报告人：Gang Li 副教授（UNC）
报告题目：Learning-based Quantification of Baby Brain Development
报告摘要: The increasing availability of infant brain MRI data, such as the data collected from the Baby Connectome Project (BCP), affords unprecedented opportunities for precise charting of dynamic early brain developmental trajectories in understanding normative and aberrant brain growth. However, most existing neuroimaging analysis tools, which are mainly developed for adult brains, are not suitable for infant brains, due to extremely low tissue contrast and regionally-heterogeneous dynamic changes of imaging appearance, brain size, shape and folding in infant brains. In this talk, I will introduce a set of our pioneered machine learning based neuroimaging computational methods for quantitatively characterizing baby brain development, including tissue segmentation, cortical topological correction, surface parcellation, and missing data estimation and prediction. I will also show neuroscience applications of these methods in advancing our understanding of the baby brains.

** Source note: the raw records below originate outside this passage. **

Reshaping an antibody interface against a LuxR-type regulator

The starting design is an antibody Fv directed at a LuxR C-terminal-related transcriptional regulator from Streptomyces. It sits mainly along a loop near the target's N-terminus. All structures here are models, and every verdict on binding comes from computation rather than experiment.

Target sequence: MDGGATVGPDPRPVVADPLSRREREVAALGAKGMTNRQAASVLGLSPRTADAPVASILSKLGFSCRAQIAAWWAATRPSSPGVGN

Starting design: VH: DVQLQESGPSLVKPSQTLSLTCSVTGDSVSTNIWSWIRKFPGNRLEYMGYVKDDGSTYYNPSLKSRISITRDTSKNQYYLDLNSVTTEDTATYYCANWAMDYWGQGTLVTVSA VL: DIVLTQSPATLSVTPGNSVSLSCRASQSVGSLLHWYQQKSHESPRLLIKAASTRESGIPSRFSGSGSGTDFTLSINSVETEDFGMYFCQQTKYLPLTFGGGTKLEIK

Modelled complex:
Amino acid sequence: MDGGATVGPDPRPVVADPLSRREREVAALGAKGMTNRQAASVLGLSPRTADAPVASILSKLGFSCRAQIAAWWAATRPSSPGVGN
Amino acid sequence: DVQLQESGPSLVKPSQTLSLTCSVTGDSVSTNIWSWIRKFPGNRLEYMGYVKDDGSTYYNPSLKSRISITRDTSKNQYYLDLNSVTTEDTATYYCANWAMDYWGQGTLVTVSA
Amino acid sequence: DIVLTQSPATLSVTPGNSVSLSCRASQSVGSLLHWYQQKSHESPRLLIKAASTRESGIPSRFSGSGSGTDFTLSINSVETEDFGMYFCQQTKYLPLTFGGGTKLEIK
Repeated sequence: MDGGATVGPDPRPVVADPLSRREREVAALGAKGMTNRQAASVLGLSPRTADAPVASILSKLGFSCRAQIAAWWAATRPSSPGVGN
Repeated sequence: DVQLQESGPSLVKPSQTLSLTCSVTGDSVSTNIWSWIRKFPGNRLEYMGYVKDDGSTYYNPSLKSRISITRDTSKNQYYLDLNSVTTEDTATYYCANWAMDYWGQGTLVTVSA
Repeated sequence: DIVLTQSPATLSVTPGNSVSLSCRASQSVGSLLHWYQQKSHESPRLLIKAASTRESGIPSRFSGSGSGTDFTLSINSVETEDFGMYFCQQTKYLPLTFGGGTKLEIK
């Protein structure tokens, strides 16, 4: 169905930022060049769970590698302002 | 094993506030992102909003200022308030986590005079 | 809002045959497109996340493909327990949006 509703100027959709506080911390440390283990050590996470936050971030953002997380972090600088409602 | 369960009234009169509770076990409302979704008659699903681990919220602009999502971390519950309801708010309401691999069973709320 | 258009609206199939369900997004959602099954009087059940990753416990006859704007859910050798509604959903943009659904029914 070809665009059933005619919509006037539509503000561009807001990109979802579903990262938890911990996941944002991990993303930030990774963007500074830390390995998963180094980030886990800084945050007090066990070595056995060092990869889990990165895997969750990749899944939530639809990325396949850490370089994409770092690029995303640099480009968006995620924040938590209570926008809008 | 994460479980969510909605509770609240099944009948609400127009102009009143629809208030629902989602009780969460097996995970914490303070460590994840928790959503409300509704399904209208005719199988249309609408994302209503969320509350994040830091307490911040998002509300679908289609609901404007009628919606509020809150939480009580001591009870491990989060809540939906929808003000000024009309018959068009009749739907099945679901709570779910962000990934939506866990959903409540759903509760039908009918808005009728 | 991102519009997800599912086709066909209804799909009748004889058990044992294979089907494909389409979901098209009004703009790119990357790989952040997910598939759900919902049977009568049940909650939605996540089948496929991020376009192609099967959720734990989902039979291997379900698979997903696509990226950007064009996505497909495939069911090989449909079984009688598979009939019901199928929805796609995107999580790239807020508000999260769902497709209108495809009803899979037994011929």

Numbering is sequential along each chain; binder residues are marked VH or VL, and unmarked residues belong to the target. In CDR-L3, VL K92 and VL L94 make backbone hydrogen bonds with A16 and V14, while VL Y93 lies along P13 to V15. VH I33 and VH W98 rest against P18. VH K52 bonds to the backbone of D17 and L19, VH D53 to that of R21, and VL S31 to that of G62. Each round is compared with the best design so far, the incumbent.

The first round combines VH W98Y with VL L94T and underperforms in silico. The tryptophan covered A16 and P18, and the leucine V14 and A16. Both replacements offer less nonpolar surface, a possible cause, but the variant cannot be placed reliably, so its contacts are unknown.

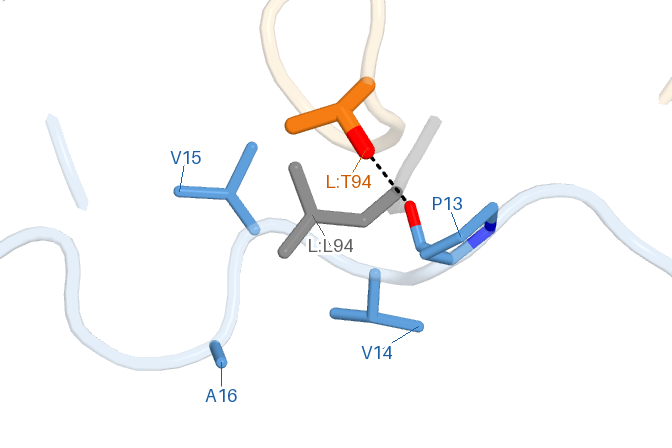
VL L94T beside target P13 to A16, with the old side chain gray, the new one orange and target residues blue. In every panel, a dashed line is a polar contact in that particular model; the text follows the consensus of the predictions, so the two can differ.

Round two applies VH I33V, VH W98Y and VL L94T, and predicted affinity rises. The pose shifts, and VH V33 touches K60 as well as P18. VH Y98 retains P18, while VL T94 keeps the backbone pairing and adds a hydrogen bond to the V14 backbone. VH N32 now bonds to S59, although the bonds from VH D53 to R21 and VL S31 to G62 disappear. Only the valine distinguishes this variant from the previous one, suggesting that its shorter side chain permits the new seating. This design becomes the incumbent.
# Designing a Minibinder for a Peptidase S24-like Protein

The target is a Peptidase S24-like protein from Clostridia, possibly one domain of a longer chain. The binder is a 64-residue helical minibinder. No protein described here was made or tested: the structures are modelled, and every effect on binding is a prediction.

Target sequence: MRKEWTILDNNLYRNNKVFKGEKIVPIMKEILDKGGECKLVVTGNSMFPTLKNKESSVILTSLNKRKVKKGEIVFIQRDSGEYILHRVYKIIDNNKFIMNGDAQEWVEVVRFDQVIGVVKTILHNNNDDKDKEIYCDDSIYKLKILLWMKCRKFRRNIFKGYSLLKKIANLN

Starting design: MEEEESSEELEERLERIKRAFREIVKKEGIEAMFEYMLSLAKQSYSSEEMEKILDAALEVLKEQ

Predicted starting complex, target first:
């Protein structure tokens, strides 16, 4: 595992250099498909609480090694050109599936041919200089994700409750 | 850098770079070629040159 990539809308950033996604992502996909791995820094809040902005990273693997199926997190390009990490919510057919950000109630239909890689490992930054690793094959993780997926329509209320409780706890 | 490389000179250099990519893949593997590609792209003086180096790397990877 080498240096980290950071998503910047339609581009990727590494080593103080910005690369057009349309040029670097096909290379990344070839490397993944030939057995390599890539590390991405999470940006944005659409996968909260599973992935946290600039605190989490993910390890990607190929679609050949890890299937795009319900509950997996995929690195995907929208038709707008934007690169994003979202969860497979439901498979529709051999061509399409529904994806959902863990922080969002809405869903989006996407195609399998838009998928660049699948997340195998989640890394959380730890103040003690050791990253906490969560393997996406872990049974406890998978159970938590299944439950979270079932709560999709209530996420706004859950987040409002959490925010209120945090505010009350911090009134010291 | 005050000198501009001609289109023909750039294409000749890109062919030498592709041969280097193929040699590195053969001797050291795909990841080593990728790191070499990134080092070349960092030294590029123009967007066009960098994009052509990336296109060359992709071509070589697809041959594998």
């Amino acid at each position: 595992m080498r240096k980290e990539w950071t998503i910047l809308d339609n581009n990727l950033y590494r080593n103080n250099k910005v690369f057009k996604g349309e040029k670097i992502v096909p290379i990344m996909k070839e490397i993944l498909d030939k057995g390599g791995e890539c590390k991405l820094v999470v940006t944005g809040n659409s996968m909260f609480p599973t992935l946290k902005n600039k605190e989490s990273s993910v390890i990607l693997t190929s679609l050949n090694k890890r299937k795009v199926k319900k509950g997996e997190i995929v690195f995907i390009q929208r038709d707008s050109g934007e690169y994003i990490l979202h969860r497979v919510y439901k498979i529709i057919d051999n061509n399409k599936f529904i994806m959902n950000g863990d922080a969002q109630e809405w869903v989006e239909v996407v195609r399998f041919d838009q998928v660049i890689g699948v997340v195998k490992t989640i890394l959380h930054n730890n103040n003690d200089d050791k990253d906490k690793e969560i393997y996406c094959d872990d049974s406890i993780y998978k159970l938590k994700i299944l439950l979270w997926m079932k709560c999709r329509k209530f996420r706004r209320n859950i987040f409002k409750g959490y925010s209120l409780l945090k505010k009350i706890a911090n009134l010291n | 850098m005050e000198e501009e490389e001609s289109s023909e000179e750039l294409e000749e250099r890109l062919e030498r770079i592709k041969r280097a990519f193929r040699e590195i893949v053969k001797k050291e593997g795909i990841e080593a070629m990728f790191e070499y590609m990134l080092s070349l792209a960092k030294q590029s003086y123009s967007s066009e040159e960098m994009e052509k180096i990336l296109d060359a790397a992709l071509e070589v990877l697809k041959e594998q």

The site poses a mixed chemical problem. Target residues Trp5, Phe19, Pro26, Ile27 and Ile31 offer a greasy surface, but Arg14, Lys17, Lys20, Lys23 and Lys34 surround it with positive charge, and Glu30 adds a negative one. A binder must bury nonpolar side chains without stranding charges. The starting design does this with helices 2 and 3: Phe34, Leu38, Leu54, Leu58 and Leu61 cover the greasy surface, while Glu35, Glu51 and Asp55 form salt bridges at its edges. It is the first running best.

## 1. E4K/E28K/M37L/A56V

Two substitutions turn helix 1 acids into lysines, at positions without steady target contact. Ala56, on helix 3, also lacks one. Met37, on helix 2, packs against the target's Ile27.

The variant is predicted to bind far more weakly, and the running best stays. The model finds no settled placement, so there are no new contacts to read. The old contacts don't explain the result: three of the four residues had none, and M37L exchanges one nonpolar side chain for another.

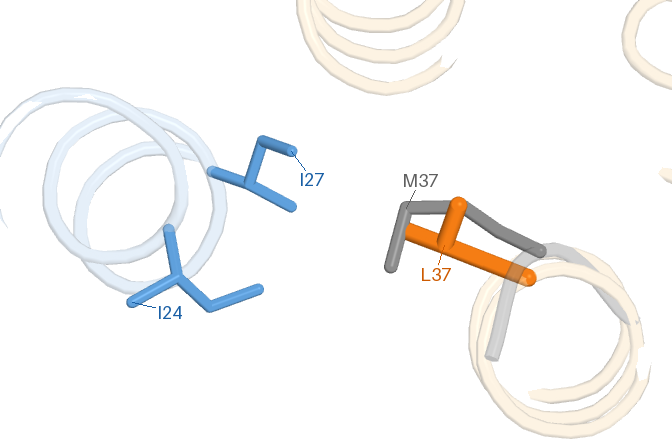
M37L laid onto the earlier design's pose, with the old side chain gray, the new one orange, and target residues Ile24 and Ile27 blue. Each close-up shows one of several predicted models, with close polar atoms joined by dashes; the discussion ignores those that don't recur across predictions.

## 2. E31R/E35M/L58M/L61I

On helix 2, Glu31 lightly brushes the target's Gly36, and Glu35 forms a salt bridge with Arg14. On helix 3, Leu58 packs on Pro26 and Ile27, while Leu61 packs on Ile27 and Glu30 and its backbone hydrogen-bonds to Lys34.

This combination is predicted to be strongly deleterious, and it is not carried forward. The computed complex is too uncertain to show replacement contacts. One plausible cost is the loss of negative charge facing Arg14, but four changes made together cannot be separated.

Dr. Li is the assistant professor in Biomedical Research Imaging Centre, School of Medicine, University of North Carolina at Chapel Hill (UNC). He received his PhD from Northwestern Polytechnical University in 2010. He was research fellow in Weill Medical College of Cornell University and Harvard Medical School in 2007-2008 and 2005-2007 respectively. His research focuses on the development of novel computational techniques for quantitative analysis of biomedical images. He has created a variety of novel methods and tools for advanced cortical surface-based neuroimaging analysis, including cortical surface reconstruction, parcellation, modeling, measurement, mapping, sulcal-gyral landmark curve extraction and atlas building, with applications to studying brain development, aging and disorders. Recently, he has been working on 4D cortical surface based neuroimaging analysis tools and atlases for accurate characterization of the dynamic, nonlinear and regionally-heterogeneous early brain development in typically-developing infants and infants at high-risk for neurodevelopmental disorders, such as schizophrenia and autism. His computational tools and discoveries on infant brain development, published in The Journal of Neuroscience in 2014, has been highlighted in NIMH’s 2015-2020 Strategic Plan.